[The data — start]
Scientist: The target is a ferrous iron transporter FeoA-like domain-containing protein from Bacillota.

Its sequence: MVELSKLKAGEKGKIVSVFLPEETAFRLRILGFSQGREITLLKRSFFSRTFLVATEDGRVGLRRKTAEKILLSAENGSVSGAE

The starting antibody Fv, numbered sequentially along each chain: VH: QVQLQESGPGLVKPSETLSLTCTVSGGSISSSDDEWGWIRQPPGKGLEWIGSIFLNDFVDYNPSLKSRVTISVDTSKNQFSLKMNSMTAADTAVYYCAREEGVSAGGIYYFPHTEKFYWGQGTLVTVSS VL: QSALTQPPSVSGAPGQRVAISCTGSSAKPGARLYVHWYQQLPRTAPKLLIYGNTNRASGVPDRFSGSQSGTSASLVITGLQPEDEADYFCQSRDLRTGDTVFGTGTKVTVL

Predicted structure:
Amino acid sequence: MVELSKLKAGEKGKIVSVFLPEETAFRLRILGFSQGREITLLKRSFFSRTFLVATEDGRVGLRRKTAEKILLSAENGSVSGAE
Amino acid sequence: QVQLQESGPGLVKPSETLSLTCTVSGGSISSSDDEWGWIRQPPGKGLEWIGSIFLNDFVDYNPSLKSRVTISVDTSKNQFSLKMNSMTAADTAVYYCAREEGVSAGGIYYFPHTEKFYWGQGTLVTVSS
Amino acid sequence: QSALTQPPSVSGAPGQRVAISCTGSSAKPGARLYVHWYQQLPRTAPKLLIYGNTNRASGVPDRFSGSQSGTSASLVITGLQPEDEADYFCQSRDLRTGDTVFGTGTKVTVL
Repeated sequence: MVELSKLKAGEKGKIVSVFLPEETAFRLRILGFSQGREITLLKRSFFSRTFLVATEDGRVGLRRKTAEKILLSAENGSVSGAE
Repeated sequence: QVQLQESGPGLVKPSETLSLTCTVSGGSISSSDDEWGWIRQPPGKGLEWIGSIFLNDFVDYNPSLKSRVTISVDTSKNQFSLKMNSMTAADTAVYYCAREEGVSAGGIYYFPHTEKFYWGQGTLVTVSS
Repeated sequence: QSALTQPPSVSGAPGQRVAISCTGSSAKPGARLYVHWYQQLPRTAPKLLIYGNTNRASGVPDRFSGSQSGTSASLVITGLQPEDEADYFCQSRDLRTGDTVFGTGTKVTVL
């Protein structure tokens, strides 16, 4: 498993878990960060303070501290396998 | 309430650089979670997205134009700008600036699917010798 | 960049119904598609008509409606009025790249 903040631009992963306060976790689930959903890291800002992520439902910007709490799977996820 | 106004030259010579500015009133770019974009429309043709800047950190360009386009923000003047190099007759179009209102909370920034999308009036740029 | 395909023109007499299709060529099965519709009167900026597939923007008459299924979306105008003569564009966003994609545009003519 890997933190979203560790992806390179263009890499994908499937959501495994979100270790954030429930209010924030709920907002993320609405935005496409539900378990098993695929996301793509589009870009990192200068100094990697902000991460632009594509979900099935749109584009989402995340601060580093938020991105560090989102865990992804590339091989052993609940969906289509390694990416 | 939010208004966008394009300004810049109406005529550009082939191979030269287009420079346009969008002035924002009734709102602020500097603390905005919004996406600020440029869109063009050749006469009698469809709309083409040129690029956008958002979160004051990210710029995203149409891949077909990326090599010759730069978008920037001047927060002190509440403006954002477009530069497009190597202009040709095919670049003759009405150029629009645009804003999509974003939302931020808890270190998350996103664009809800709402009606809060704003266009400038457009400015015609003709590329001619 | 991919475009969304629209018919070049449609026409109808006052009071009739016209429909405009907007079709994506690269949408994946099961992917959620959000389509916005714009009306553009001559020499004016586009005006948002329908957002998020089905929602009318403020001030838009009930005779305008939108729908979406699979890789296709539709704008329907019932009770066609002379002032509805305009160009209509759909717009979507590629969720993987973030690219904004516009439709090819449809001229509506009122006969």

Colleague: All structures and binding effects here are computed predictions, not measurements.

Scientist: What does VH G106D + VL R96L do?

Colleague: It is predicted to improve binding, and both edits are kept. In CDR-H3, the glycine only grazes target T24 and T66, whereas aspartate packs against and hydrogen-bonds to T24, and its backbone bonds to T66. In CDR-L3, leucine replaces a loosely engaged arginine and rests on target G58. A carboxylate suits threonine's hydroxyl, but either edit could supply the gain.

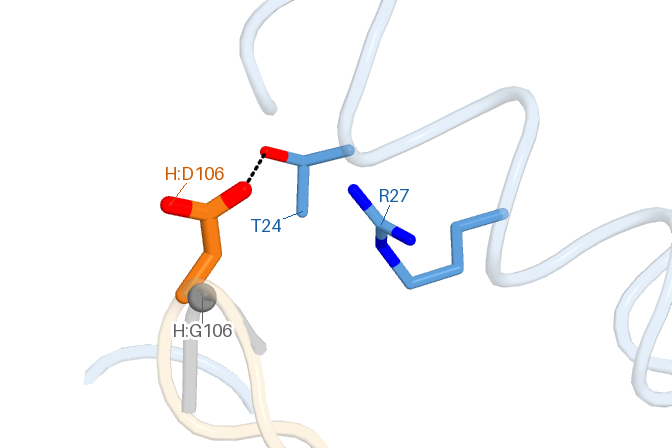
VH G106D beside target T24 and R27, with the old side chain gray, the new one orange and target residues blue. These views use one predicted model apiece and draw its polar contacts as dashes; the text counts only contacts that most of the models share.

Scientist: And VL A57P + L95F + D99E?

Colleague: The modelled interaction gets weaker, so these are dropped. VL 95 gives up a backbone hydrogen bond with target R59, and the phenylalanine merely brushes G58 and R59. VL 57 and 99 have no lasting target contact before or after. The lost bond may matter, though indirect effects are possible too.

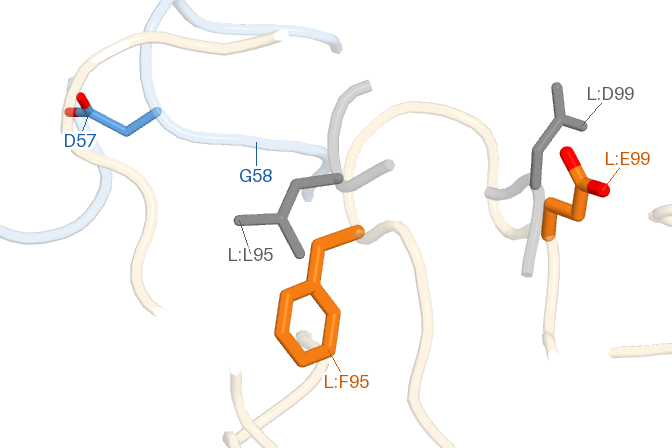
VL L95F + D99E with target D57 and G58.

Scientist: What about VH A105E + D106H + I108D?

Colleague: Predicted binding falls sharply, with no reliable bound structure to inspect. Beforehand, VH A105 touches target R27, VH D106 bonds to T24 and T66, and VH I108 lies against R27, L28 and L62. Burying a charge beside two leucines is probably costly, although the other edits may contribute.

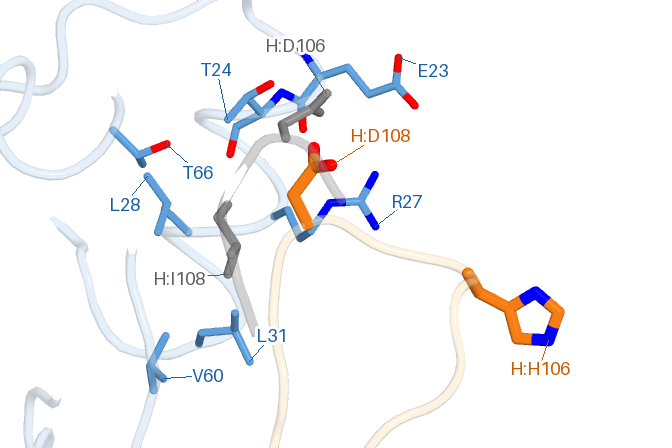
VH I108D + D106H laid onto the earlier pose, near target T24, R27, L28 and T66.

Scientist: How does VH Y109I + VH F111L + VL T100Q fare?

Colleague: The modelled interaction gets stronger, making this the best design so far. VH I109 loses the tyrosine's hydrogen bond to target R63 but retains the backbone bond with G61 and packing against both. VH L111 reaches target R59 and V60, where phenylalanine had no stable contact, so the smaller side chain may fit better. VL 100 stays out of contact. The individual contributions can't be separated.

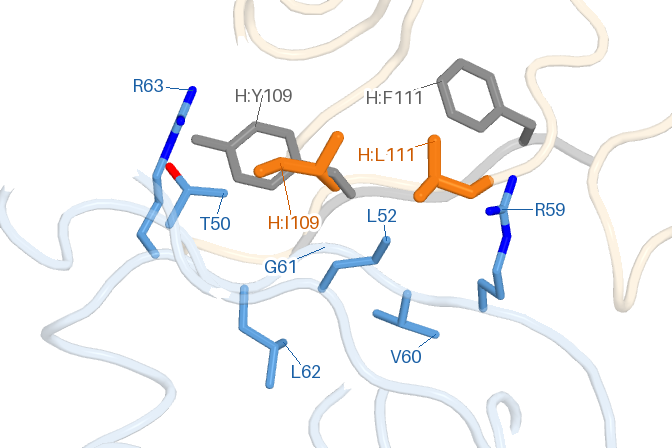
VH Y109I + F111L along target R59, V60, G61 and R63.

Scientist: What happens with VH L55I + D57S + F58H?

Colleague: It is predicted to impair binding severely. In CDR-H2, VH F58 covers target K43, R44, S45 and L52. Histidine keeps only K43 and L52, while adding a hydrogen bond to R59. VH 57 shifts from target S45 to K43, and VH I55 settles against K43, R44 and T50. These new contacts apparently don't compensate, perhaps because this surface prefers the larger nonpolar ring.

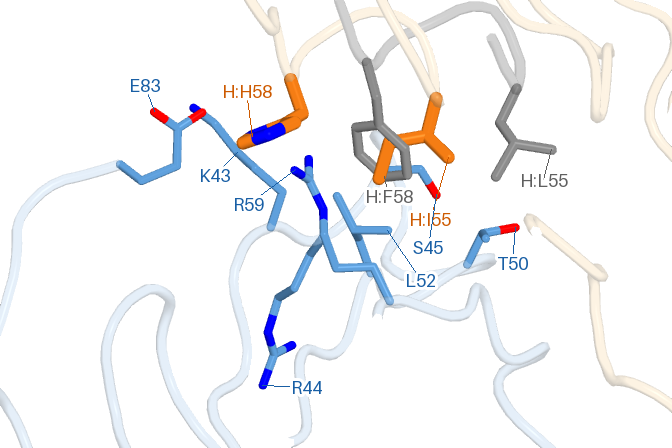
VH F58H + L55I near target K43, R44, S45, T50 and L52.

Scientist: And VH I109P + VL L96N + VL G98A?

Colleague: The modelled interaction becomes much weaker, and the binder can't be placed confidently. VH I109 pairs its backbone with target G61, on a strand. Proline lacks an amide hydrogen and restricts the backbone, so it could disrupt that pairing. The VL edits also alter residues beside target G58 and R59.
[The data — finish]
**What is needed:** Count the lines above that contain "weaker", and give only the number.

**Solution to the problem:** 2